Let $M$ be a closed smooth $m$-manifold, $I\subset\mathbb{R}$ be an interval, $(F_t:M\to\mathbb{R}^n)_{t\in I}$ be a smooth family of embeddings $M_t:=F_t(M)$ and $A_t$ be the 2nd fundamental form of $F_t$. We equip the Euclidean metric on $\mathbb{R}^n$. Put $\pi_t:\mathcal{N}_t\to M$ be the normal of the embedding $F_t$, let
\begin{align} \Psi_t:\mathcal{N}_t\ni v\to \pi_t(v)+v\in\mathbb{R}^n \end{align} and $\mathcal{N}_{t;\delta}:=\{v\in\mathcal{N}_t\ |\ |v|<\delta\}\quad (\delta>0)$.

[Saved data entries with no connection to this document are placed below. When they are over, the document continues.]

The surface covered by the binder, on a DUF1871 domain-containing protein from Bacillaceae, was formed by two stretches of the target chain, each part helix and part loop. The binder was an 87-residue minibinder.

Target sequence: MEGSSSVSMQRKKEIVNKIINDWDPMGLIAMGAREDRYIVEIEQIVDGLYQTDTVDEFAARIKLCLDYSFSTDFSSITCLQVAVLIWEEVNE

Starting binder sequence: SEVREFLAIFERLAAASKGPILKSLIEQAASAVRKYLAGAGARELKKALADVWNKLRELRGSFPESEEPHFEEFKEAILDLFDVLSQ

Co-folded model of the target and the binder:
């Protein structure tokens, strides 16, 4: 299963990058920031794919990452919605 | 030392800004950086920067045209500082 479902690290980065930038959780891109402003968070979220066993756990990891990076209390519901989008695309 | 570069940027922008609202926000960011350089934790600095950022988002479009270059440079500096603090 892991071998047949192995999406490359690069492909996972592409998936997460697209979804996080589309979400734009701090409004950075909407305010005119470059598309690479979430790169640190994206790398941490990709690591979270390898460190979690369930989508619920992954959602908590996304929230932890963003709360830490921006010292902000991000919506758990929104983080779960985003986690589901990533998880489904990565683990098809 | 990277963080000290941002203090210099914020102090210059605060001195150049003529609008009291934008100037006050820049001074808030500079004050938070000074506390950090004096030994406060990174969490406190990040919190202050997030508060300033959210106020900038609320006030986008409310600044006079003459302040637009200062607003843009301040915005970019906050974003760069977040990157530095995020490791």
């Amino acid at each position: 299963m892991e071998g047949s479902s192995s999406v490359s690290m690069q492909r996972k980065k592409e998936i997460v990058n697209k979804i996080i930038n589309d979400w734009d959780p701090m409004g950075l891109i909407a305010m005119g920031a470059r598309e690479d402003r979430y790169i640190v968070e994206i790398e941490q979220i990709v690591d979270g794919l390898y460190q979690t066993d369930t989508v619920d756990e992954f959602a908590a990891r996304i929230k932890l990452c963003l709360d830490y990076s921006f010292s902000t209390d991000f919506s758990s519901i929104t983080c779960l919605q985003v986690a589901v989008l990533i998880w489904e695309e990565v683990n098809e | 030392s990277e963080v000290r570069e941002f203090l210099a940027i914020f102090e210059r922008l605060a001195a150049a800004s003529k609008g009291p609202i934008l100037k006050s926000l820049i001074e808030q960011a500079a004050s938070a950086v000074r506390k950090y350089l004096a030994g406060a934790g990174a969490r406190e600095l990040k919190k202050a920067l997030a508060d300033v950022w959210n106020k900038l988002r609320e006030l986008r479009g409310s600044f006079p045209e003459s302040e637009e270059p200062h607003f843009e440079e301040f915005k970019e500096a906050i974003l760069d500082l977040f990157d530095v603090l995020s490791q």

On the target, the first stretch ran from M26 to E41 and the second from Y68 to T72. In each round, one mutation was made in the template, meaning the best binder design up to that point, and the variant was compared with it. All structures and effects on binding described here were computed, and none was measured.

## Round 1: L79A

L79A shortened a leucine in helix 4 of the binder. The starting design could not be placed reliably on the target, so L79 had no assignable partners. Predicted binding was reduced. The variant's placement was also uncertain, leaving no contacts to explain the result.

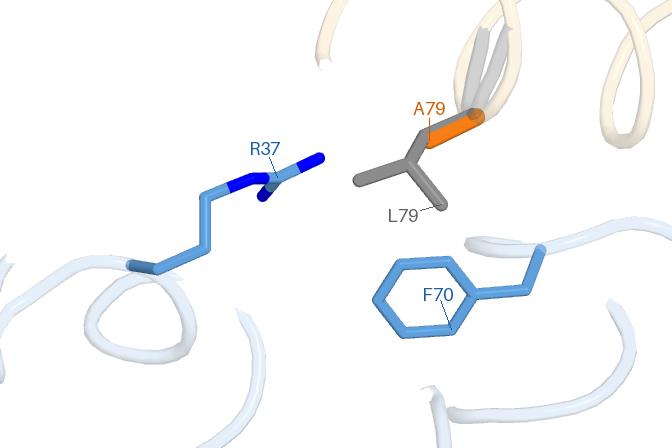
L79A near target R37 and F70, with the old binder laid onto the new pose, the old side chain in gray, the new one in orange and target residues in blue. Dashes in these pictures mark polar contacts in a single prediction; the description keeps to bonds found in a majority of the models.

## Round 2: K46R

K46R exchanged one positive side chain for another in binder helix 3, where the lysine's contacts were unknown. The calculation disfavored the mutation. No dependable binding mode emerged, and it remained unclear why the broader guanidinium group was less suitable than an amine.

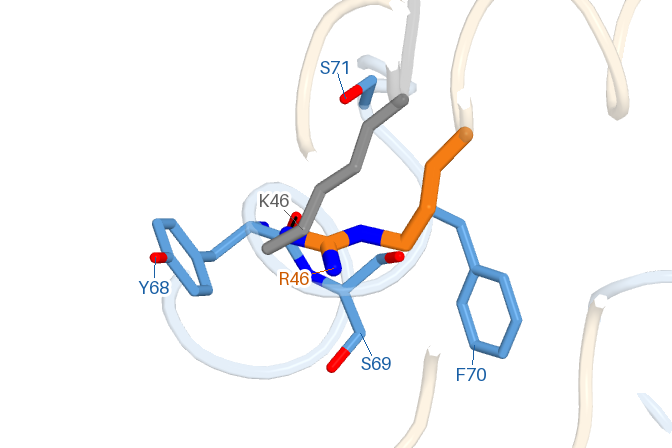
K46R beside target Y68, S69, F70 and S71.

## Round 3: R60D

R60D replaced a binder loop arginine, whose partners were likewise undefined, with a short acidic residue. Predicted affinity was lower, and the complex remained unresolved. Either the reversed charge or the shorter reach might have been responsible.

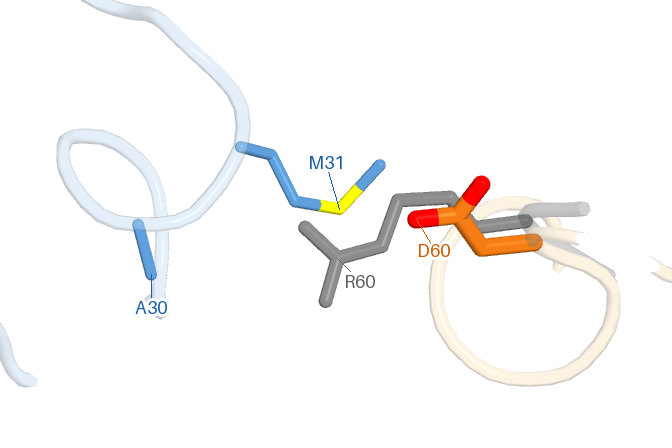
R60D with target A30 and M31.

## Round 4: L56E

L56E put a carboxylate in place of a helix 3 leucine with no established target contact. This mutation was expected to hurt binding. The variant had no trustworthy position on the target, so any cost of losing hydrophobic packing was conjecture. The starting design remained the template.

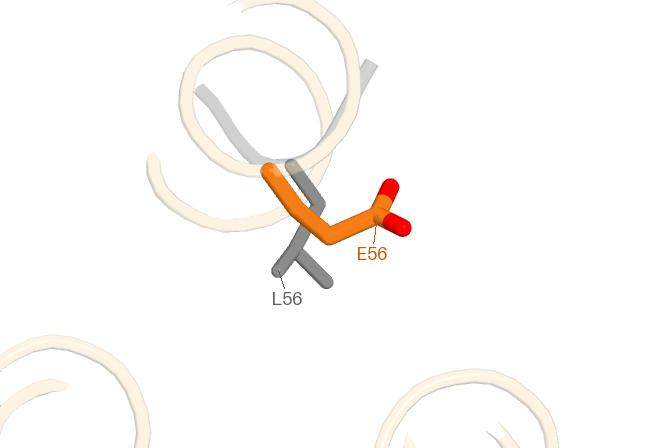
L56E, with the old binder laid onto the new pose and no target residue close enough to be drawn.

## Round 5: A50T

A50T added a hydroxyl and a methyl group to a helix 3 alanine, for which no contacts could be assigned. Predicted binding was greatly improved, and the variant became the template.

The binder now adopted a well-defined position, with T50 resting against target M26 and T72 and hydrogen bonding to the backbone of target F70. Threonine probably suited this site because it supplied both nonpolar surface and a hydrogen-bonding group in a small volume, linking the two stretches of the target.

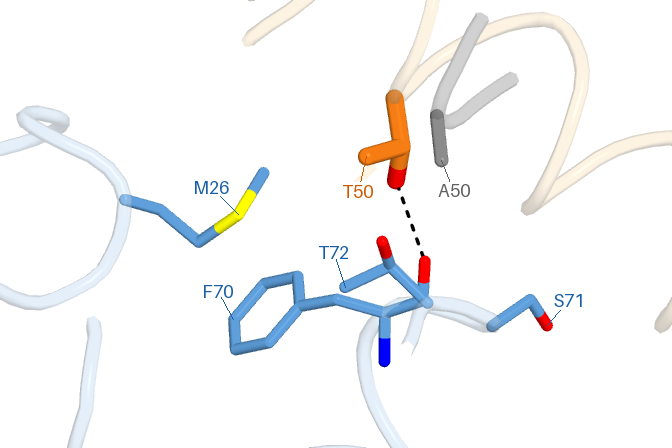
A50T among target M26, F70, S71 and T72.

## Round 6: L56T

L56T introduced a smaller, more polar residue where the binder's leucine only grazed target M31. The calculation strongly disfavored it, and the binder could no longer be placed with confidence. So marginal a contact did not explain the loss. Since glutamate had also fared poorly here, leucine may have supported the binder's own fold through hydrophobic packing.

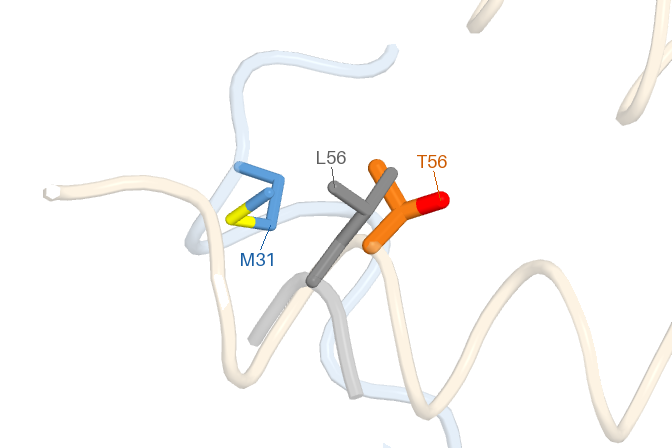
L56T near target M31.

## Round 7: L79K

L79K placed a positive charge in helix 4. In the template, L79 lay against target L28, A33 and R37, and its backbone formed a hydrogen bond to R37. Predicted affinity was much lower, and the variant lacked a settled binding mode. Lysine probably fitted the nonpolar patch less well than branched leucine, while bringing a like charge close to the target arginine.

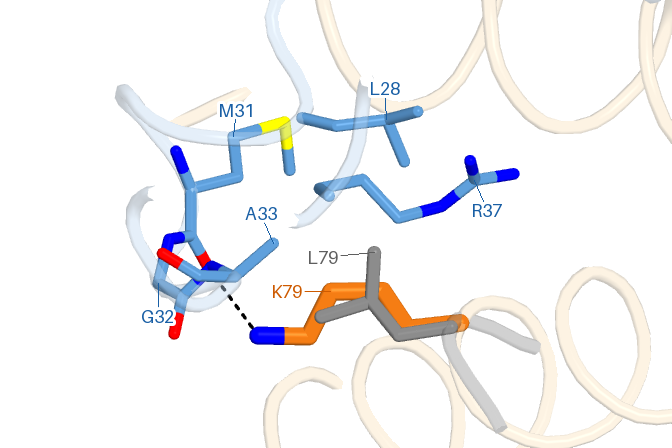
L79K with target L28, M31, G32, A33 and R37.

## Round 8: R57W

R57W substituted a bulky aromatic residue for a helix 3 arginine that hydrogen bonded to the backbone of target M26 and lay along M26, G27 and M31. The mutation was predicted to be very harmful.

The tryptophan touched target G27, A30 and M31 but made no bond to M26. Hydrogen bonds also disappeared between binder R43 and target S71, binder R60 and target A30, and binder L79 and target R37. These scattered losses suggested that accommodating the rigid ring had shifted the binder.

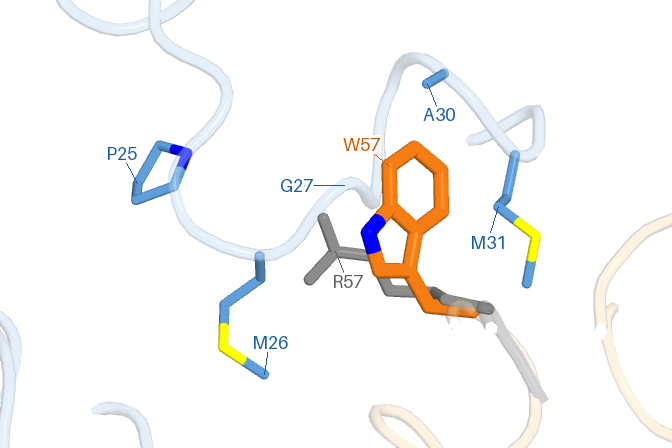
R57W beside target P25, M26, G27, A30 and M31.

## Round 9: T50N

Q.1: Suppose that $|A_t|^2$ is bounded uniformly in $t\in I$. Then does it hold that $\exists \delta_0>0$ s.t. $\forall t\in I$ the map $\Psi_t$ is a diffeomorphism from the set $\mathcal{N}_{t;\delta_0}$ to its image?
Q.2: Suppose that the interval $I$ equals to $[0,1]$. Then does the same assertion as in Q.1 hold?
Thank you.